Das abschließende „Teil IV“ bildet mit knapp 12 Minuten Spielzeit den krönenden Abschluss einer sonderbaren Reise voller Melancholie und Trauer. Eine wunderschöne Frauenstimme leitet unter Streicherbegleitung den Abschluss ein. Dieses Intro erinnert fast etwas an Sigur Rós. Wenig später erklingt dann wieder der majestätische Chor und man spürt, dass es dem Ende entgegengeht.

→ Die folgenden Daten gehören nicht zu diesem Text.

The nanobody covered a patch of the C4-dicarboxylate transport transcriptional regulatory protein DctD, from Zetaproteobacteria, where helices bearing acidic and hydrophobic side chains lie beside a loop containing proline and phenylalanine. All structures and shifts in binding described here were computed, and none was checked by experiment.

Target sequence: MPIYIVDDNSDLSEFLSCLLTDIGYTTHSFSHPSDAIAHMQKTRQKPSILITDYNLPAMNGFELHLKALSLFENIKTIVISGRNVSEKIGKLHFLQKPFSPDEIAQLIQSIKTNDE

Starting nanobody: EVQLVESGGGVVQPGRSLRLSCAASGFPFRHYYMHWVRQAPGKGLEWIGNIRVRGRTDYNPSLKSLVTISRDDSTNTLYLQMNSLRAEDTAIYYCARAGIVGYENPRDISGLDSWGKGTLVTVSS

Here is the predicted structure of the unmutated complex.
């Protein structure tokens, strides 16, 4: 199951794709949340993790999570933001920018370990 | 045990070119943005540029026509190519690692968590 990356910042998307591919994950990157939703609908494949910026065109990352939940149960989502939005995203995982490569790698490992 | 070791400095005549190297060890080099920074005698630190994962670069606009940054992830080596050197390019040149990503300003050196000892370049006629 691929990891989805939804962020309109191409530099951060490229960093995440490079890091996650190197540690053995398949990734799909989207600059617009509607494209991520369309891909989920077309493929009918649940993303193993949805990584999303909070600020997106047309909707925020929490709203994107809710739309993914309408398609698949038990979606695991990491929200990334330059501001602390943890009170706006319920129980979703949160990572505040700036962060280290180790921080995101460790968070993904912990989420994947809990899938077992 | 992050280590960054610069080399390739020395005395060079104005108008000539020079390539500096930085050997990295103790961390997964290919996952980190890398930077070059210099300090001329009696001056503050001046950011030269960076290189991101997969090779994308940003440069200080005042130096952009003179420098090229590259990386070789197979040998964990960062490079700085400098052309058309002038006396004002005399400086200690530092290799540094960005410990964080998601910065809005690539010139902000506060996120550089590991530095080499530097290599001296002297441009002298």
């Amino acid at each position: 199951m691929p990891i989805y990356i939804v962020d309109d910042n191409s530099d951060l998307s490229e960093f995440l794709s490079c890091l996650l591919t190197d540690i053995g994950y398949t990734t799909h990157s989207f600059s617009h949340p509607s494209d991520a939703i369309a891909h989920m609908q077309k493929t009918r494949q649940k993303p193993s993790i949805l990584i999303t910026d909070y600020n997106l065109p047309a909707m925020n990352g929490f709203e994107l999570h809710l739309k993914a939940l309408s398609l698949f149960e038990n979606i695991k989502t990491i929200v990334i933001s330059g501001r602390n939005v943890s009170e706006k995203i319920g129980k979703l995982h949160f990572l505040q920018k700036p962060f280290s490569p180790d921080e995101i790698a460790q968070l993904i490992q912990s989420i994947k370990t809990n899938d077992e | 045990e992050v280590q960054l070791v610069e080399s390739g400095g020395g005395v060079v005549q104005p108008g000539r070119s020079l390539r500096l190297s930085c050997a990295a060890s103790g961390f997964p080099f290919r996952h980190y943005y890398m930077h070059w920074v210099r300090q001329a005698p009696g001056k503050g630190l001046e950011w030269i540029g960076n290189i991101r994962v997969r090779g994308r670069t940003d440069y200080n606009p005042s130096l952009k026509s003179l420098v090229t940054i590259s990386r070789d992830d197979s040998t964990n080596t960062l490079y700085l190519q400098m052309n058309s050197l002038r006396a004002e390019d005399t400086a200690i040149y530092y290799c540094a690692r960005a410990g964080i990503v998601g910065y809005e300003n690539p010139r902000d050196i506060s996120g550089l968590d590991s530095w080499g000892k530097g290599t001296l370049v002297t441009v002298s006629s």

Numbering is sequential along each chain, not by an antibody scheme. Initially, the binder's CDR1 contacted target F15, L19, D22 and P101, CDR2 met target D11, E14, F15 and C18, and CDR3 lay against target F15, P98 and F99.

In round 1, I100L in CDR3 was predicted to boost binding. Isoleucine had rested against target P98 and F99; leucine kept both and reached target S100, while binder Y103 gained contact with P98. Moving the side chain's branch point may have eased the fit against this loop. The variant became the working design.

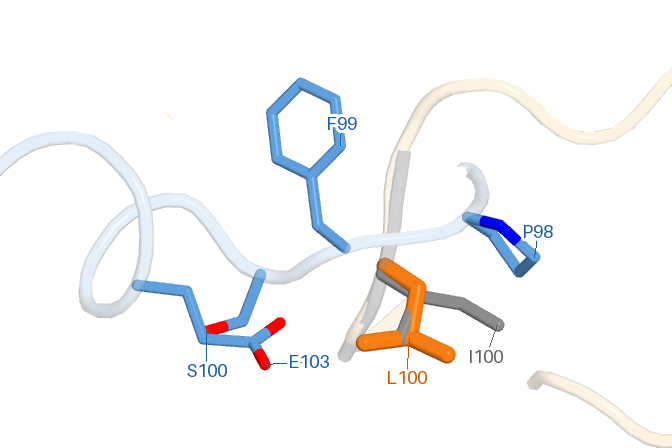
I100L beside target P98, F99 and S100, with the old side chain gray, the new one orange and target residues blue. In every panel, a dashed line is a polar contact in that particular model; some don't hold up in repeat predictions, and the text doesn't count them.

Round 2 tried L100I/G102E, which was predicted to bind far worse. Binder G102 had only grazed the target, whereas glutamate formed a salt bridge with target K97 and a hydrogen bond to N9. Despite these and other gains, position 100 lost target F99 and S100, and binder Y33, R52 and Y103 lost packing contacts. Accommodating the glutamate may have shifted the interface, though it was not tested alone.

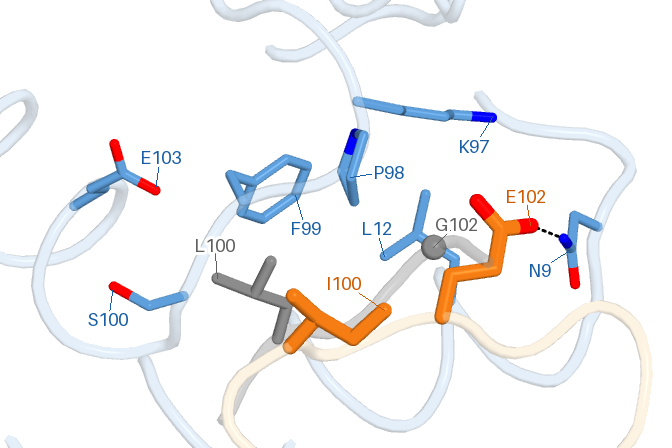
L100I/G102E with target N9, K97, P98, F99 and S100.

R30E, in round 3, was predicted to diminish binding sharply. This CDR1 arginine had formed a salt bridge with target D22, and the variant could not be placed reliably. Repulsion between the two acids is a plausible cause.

Dieses Kjartan Sveinsson Album ist wie das Leben selbst, voller Emotionen und Ausbrüchen – wie eine Berg- und Talfahrt. Das ist klassische Musik, dargeboten mit Leidenschaft und tiefer Schönheit. Für mich ist „Der Klang Der Offenbarung Des Göttlichen“ eines der beeindruckendsten Alben des abgelaufenen Jahres. Dieses Album strahlt in einem schimmernden Glanz, Anmut und Bombast. Und ich gebe abschließend zu: Wäre da nicht ein Gründungsmitglied von Sigur Rós am Werk, hätte ich vermutlich niemals ein Ohr riskiert. Klassik, dachte ich noch vor ein paar Jahren, ist eine Musik für die ich noch zu jung bin. Wie konnte ich mich nur so irren? Hört Euch bitte in Ruhe dieses Werk komplett an. Wer sich darauf einlässt, wird eine beindruckende Zeit erleben. Versprochen.